The conventions governing when and how lovers and would-be lovers could meet were usually rigid and unforgiving. The separation of the sexes, except within a family setting, made it difficult for many lovers to develop much of an actual acquaintance before making decisions about engagement or marriage. Conventions about the geography of a scene of love often determined whether it would lead to a romance smiled on by society that would end in marriage, or a scandal that would ruin lives. To be alone in a carriage with a man, even in daylight, would cast doubt on a woman's reputation if no engagement was immediately forthcoming. In Trollope's The American Senator, the ambitious Arabella Trefoil counts on the strength of this convention to extract an "offer" from Lord Rufford after she manages a long carriage ride home with him after a day of hunting. Trollope notes that "The hunting field is by no means a place suited for real love-making. . . . But in a post chaise it would be different."

In the literary representations the conventions of when and how lovers were to meet was a coded clue to who was going to be the heroine/hero and who the villain. Walks in the open countryside signaled that the lovers would suppress desire and abide by the rules. A walk in the garden was usually fine if the lovers were in full sunshine and avoided concealment in shade or behind bushes. A walk in the garden after dusk, however, evidenced deceit and desire. In the house, a visit in the parlor with another family member present was honorable, even if that other person was a young sister. A meeting alone in the parlor was reserved for accepted or nearly accepted lovers. One remembers the maneuvers of Jane Austen's Mrs. Bennett in Pride and Prejudice, setting up the scenes in which her girls could get the offer of marriage she so earnestly wished them to receive. If, however, that parlor setting involved a piano, one needed to be careful. A young woman singing a serious song alone to her own accompaniment–even if she sang badly–was usually innocent enough, but if the young man sang over her shoulder, or turned the pages, or if the song took a more jolly tone, the degree of danger increased. The line between an angelic creature singing of the soul and a flirt using music to beguile was a tricky one for a young woman to manage. In William Holman Hunt's painting,  The Awakening Conscience, the woman arises from the illicit lap of her lover who is seated at the piano. As George Landow's discussion of this scene indicates, the entire painting is coded with symbols that represent the sinful ways of this couple.

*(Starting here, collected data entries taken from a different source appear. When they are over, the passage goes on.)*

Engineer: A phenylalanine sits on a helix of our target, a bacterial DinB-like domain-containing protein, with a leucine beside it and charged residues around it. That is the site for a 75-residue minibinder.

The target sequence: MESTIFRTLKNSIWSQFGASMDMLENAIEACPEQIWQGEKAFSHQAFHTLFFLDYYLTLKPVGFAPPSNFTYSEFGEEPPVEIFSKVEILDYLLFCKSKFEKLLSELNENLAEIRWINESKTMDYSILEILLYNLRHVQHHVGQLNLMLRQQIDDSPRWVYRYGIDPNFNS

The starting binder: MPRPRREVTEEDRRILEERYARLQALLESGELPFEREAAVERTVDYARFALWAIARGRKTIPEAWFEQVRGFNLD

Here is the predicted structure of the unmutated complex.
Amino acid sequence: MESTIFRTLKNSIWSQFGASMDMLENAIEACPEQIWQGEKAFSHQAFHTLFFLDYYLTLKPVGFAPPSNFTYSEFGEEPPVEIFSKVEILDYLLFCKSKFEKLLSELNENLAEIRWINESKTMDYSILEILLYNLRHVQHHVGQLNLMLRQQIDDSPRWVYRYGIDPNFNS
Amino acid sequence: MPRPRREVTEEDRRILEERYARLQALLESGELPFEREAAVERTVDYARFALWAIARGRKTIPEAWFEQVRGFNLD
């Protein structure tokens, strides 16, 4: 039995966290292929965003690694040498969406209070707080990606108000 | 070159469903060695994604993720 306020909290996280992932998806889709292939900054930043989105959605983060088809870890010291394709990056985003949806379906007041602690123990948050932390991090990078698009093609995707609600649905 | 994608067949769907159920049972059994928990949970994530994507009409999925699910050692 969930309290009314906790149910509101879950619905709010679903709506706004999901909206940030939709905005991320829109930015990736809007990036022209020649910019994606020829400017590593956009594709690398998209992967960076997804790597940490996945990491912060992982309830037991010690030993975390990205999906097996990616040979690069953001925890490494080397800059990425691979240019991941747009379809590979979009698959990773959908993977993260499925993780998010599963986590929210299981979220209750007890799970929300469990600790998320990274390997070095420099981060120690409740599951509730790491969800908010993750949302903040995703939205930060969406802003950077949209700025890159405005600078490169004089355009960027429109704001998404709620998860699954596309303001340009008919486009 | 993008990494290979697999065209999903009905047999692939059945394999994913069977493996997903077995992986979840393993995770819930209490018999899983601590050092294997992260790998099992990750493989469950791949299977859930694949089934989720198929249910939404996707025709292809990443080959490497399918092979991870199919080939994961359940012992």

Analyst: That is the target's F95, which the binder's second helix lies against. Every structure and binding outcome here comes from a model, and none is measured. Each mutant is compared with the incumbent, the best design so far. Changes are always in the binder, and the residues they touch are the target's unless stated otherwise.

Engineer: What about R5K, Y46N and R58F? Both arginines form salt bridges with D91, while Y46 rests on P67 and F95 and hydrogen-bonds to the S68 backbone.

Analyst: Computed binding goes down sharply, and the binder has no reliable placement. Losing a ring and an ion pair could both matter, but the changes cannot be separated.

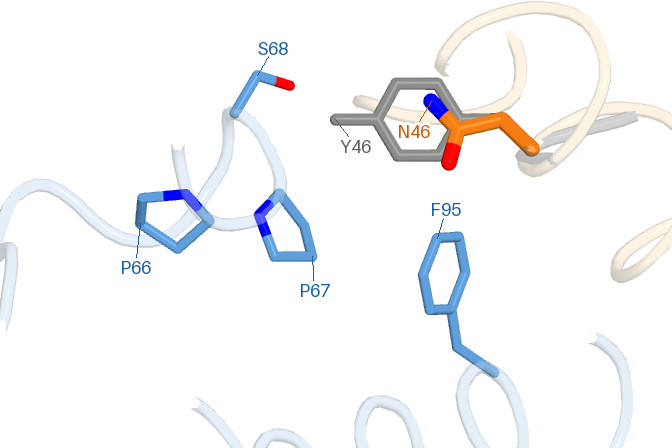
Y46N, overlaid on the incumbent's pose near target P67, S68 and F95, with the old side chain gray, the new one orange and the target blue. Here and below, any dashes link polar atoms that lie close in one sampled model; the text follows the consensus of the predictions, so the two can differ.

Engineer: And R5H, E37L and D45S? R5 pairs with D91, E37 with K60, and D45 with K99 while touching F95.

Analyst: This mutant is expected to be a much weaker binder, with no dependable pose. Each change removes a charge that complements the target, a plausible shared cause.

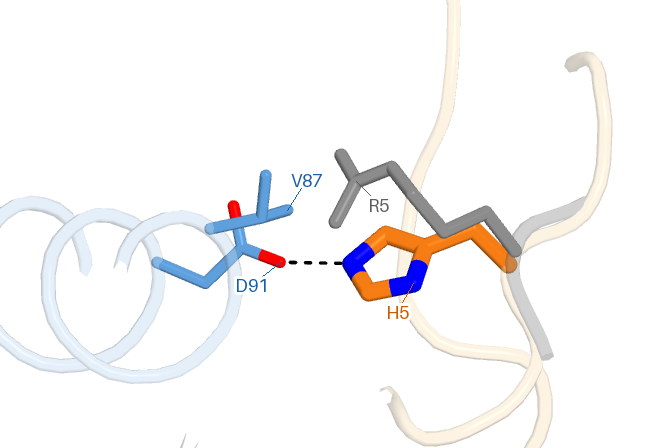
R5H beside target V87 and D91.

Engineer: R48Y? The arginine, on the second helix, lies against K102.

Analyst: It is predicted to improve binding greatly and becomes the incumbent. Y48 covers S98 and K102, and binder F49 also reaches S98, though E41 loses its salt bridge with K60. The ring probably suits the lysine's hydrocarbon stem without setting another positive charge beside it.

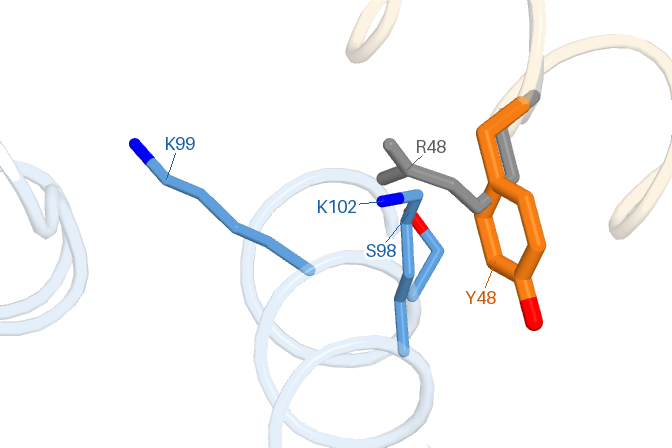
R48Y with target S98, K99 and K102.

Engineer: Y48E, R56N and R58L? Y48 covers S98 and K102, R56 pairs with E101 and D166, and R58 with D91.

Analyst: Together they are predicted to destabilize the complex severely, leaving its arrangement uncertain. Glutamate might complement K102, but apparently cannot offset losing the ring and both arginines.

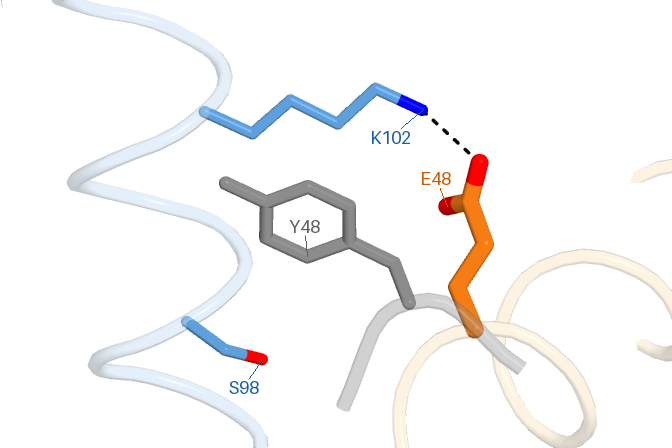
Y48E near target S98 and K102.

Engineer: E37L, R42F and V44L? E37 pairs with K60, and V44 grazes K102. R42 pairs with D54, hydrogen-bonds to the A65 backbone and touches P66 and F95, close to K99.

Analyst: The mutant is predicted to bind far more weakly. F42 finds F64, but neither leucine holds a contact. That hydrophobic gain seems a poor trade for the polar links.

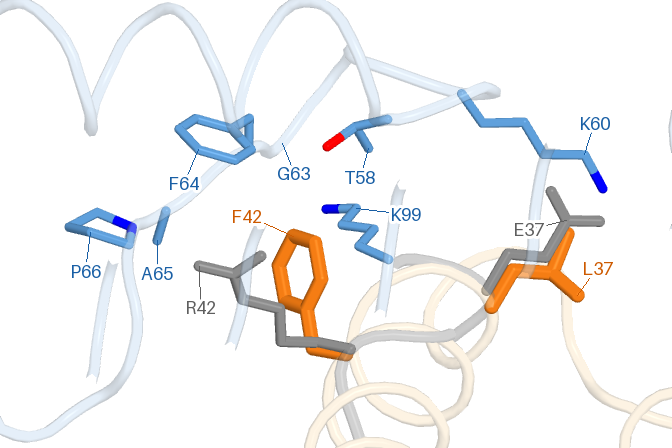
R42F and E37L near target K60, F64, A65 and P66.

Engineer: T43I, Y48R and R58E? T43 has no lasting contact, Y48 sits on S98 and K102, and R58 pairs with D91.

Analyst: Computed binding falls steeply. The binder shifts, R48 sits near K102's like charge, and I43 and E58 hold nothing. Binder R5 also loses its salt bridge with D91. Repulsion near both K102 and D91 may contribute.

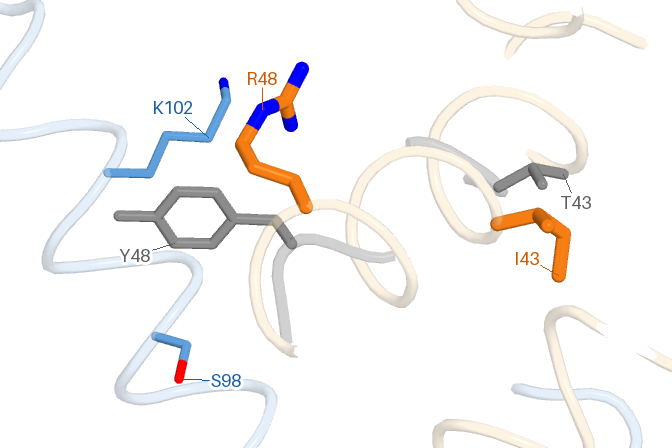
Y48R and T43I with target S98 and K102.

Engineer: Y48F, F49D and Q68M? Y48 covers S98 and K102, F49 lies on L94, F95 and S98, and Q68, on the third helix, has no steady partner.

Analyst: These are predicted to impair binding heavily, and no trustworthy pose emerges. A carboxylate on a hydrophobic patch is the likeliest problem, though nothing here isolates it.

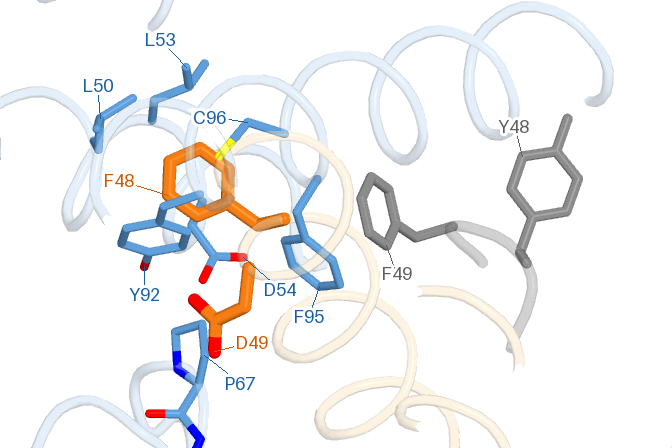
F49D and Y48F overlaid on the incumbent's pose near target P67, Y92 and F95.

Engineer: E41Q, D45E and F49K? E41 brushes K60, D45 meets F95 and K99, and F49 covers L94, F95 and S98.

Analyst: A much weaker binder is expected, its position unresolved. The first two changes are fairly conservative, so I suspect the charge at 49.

Though scenes in literature and art encoded the site of innocent love and or sinful behavior through the spatial setting, the conventions of publishers and art dealers typically imposed limits to what might be described or pictured. In the British and American traditions, there are few sexually explicit novels or paintings among art and literature meant for a middle-class audience, and portraits of sexual desire almost always illustrated that the wages of sin were severe. Nonetheless, coded language, including the imagery of flowers, could intimate what could not be written directly. For instance, Nathaniel Hawthorne's hero of The Blithedale Romance, Coverdale, cannot ignore the lush physical charms of Zenobia, but he reshapes her full-flowered beauty and "freedom of her deportment" as the signs that she is not innocent. He convinces himself, "''There is no folded petal, no latent dewdrop, in this perfectly developed rose!'"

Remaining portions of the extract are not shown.